**DATA PROVIDED**:
= = =

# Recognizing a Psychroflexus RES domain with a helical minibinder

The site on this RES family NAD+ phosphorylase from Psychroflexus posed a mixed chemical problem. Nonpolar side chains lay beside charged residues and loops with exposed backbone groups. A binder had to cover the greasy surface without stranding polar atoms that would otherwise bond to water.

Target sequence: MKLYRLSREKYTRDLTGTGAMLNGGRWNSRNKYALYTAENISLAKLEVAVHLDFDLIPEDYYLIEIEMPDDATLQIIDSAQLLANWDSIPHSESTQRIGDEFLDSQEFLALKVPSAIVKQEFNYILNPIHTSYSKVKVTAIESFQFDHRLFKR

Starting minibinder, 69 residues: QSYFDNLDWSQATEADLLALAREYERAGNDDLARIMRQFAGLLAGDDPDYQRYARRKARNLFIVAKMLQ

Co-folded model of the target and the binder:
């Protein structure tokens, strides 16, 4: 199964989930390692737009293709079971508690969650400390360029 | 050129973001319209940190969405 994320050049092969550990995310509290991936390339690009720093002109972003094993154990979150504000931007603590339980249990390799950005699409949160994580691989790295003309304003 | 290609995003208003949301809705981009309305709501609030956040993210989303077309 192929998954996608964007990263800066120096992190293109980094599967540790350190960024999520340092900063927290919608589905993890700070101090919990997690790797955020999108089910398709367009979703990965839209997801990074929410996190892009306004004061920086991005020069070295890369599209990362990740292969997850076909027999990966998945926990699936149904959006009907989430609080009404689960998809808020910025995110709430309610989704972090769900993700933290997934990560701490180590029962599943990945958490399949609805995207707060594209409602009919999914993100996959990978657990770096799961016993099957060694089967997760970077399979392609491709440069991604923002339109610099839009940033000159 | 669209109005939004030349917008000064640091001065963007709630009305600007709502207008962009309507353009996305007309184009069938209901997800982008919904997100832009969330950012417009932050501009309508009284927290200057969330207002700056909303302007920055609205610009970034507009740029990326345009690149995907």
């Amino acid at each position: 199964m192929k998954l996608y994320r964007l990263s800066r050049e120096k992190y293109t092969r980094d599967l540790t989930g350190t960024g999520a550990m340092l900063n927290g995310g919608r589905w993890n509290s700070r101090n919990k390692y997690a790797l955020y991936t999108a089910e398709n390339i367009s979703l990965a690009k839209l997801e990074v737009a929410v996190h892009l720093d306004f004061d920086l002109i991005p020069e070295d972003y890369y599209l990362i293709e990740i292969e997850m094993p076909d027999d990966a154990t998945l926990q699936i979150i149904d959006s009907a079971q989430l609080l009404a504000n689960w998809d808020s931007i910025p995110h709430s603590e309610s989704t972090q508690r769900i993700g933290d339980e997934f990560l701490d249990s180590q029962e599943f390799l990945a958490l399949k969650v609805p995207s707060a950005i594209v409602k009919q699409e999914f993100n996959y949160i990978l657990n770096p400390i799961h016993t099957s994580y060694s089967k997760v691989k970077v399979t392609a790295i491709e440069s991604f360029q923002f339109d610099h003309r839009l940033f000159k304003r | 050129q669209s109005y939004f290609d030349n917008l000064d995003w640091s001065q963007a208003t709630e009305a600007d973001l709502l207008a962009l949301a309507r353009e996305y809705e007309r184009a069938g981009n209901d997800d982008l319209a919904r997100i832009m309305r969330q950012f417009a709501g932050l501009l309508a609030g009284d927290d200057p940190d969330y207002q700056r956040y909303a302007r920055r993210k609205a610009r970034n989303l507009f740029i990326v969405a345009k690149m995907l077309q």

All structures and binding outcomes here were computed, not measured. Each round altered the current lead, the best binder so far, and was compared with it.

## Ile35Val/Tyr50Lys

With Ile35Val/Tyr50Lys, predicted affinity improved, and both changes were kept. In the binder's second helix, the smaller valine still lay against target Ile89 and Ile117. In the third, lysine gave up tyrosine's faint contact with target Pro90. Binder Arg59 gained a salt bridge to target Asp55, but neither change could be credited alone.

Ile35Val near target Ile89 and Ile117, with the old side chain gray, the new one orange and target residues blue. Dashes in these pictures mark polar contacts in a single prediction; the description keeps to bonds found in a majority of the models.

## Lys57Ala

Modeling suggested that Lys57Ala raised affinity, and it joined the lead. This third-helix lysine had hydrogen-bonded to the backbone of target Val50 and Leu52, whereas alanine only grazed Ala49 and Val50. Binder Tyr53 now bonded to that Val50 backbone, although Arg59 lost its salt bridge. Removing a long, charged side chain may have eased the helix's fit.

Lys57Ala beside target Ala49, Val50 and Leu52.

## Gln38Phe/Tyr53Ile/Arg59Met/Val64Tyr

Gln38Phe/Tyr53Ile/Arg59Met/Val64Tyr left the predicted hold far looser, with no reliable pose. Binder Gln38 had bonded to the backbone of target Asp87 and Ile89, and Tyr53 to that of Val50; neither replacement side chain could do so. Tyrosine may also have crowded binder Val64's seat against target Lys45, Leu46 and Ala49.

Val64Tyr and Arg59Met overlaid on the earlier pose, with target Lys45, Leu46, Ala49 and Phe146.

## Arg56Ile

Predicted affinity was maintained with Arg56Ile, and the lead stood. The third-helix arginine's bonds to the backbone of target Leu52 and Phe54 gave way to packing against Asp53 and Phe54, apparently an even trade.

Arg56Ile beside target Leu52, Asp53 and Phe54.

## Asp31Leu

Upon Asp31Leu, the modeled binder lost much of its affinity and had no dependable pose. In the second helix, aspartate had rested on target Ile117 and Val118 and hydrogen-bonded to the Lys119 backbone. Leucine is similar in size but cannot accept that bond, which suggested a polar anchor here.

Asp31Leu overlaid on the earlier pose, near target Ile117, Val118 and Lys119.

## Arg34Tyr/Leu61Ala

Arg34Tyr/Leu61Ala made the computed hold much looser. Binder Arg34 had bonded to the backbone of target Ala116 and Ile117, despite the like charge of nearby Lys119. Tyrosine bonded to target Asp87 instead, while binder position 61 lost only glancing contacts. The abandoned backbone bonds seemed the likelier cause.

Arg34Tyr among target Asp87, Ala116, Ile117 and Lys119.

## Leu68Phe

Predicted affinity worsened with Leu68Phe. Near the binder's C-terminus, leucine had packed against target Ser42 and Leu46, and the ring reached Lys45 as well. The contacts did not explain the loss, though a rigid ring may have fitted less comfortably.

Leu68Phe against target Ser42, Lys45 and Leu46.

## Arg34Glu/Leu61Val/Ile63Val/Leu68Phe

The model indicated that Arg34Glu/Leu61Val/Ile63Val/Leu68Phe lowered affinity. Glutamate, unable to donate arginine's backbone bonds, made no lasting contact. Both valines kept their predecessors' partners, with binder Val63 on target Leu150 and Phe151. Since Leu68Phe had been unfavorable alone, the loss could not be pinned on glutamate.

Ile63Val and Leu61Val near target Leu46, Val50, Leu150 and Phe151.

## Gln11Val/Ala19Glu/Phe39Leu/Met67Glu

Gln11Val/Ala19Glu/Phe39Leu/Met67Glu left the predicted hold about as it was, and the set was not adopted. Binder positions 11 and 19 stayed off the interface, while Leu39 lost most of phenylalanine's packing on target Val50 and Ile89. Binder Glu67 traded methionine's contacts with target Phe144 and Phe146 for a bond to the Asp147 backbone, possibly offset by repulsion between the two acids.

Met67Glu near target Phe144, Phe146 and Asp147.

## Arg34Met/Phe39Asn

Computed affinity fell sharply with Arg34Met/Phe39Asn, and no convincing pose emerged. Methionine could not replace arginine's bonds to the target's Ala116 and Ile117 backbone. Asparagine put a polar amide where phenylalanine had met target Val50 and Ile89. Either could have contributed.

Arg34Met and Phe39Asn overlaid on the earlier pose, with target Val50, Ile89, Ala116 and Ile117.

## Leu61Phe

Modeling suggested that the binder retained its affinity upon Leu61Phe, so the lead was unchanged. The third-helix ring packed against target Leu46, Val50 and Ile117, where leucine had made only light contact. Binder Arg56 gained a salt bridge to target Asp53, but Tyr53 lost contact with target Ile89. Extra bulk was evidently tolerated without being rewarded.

= = =

**WHAT IS EXPECTED**:
In the data above, find the line with "Predicted affinity was" and the line with "## Asp31Leu". Retype both, plus every line between them, exactly.

**SOLVED EXERCISE**:
Predicted affinity was maintained with Arg56Ile, and the lead stood. The third-helix arginine's bonds to the backbone of target Leu52 and Phe54 gave way to packing against Asp53 and Phe54, apparently an even trade.

Arg56Ile beside target Leu52, Asp53 and Phe54.

## Asp31Leu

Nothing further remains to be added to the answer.